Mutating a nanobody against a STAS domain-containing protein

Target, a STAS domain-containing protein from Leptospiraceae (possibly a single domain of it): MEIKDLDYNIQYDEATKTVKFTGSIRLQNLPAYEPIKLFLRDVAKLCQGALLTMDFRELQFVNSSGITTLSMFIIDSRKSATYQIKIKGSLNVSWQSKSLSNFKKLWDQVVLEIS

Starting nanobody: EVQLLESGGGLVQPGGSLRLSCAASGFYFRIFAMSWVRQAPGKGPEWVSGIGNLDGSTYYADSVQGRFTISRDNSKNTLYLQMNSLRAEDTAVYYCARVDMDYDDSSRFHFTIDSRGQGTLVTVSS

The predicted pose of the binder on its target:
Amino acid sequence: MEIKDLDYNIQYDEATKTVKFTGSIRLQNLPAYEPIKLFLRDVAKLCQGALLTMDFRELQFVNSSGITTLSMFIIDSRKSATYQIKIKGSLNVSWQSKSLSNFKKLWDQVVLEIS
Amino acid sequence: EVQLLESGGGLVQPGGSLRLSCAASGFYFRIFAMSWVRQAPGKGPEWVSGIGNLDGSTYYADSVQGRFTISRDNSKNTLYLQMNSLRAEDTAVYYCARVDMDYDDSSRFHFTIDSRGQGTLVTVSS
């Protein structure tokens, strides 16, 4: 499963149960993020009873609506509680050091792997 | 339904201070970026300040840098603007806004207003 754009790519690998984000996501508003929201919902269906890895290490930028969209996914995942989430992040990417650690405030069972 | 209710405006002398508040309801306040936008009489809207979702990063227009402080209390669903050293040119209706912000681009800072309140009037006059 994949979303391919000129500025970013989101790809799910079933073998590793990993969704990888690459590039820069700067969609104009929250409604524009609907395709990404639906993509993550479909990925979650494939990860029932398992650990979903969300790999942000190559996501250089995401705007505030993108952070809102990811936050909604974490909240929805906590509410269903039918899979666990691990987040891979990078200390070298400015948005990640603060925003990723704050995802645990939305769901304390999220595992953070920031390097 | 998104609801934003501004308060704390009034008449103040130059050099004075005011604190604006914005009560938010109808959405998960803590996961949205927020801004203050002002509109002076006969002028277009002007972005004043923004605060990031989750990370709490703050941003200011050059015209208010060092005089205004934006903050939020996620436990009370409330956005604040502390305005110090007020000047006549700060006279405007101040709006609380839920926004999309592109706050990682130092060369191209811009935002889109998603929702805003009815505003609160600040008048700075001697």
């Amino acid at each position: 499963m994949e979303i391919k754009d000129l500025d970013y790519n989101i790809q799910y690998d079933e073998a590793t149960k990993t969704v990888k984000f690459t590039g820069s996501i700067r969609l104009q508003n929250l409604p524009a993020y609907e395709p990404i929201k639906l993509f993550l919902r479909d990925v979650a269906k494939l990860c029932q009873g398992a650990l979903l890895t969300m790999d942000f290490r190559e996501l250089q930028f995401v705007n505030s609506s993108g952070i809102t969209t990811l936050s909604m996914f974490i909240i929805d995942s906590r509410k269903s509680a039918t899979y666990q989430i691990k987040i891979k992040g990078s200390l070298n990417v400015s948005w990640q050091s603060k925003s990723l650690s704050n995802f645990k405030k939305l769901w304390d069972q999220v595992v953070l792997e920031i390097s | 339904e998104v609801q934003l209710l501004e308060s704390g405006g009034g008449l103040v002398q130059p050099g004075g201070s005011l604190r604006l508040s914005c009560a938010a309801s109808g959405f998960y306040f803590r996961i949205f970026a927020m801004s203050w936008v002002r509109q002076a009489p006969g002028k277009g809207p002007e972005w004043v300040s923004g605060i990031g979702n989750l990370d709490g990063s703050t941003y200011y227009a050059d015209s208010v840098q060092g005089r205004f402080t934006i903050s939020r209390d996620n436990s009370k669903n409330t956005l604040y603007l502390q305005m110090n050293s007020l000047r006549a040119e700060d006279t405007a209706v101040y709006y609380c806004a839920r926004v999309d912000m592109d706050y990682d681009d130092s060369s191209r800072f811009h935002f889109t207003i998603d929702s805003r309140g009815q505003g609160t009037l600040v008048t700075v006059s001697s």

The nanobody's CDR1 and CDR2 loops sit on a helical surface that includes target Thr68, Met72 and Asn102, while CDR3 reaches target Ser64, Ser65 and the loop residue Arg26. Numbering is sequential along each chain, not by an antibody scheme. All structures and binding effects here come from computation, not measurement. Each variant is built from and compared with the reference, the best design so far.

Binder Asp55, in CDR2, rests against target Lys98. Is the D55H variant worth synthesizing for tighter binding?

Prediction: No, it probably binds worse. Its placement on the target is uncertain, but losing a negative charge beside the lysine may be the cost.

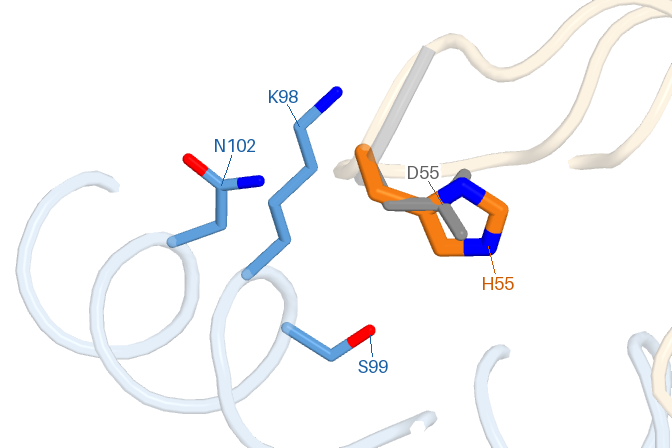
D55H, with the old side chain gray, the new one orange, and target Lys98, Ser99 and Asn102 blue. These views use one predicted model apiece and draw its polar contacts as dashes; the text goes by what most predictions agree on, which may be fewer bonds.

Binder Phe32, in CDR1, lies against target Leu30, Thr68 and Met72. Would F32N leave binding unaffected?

Work task — Of all the entries above, how many lines contain the string "containing"? Answer with the number only.

Exercise output — 2